* [WORK ORDER]:
Set down exactly the first line of the entries and every line after it, through the line with "Co-folded model of".

* [PROVIDED RECORDS]:
▼

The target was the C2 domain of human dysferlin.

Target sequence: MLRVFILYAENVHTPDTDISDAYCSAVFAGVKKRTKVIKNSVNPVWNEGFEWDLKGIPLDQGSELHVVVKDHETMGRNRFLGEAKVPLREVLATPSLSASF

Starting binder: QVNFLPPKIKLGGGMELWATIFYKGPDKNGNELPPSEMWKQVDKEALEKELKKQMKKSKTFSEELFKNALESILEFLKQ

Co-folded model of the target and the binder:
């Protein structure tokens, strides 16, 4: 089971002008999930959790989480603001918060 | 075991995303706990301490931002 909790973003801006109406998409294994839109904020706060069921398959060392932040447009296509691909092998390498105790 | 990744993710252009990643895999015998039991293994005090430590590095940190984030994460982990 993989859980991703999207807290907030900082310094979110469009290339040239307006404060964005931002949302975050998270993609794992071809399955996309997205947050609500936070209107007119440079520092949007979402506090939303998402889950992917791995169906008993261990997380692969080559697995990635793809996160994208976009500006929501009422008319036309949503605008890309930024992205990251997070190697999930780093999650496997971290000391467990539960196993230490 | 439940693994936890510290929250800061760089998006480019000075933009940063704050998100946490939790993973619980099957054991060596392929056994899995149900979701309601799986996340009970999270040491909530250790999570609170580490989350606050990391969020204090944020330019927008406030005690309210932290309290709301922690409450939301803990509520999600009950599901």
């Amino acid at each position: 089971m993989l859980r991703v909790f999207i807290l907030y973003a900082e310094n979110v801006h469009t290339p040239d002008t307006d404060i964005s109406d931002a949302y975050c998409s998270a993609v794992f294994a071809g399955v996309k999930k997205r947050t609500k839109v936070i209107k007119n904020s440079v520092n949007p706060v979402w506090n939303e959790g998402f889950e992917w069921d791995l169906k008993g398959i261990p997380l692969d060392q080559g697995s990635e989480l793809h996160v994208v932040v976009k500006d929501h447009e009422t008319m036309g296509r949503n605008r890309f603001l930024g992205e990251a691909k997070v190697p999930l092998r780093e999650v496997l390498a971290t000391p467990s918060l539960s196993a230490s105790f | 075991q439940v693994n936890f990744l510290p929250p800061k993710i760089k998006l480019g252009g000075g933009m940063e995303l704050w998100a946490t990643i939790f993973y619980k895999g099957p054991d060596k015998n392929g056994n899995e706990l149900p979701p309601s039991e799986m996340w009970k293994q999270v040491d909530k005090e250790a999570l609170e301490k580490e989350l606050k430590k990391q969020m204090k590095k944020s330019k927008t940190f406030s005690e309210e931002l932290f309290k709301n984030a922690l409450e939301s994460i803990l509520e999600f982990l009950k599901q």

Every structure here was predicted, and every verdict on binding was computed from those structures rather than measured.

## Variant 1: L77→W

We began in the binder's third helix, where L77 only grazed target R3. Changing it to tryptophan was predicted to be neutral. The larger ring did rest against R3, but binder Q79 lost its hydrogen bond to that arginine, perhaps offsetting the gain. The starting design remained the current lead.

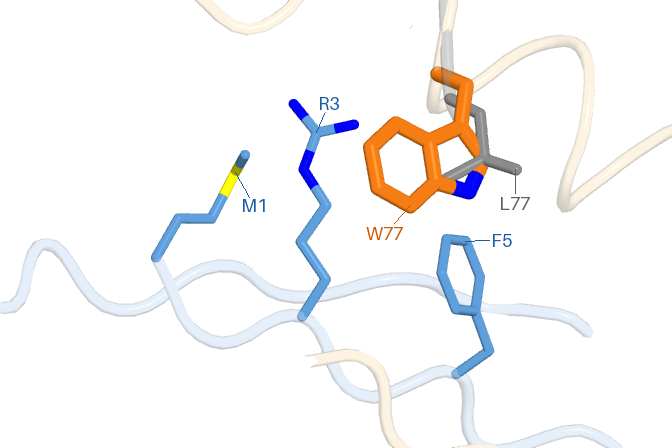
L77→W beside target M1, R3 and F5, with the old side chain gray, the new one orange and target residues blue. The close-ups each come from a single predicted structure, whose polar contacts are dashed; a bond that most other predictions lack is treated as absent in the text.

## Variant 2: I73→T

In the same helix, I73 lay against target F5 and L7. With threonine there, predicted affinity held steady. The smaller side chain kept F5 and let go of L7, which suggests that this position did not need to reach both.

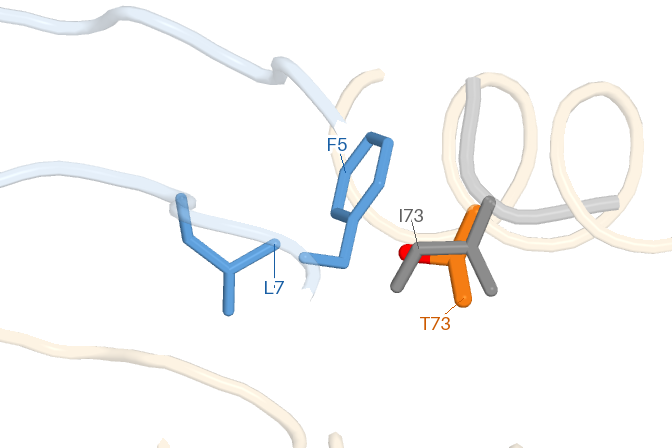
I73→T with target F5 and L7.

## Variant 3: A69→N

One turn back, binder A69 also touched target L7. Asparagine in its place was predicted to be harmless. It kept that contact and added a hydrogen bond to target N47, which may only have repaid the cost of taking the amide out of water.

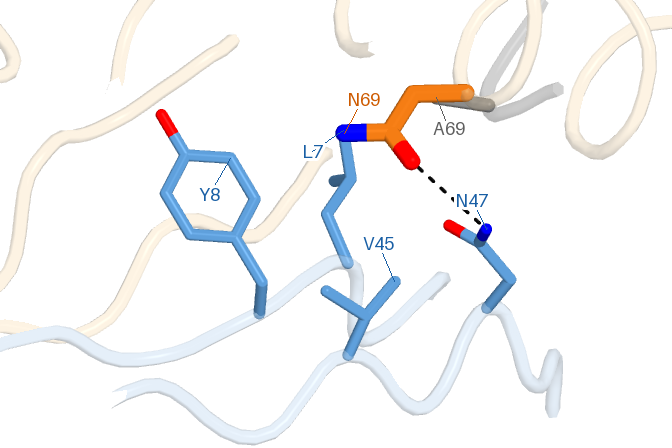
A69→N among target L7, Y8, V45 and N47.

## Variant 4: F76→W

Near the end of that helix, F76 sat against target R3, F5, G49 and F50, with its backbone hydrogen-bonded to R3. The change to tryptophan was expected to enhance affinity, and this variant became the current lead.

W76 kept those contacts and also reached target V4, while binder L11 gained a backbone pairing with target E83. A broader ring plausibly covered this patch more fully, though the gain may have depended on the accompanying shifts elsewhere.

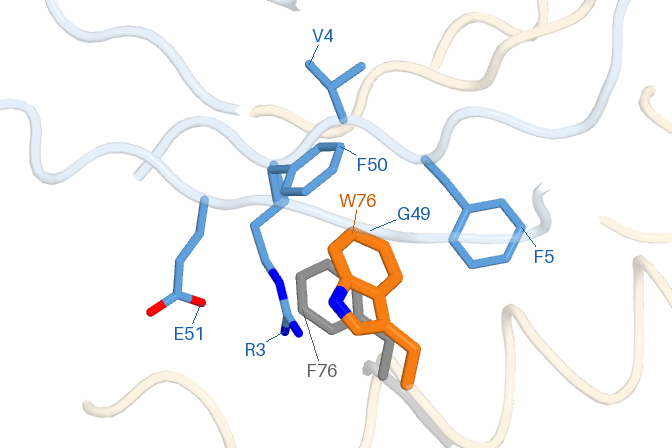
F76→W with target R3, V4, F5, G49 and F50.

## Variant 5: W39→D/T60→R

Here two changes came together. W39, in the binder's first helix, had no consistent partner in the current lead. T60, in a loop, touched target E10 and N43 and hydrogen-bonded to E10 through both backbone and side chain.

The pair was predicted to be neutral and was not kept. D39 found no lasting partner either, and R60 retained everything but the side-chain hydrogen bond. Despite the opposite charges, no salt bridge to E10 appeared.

▲

* [TASK OUTPUT]:
The target was the C2 domain of human dysferlin.

Target sequence: MLRVFILYAENVHTPDTDISDAYCSAVFAGVKKRTKVIKNSVNPVWNEGFEWDLKGIPLDQGSELHVVVKDHETMGRNRFLGEAKVPLREVLATPSLSASF

Starting binder: QVNFLPPKIKLGGGMELWATIFYKGPDKNGNELPPSEMWKQVDKEALEKELKKQMKKSKTFSEELFKNALESILEFLKQ

Co-folded model of the target and the binder:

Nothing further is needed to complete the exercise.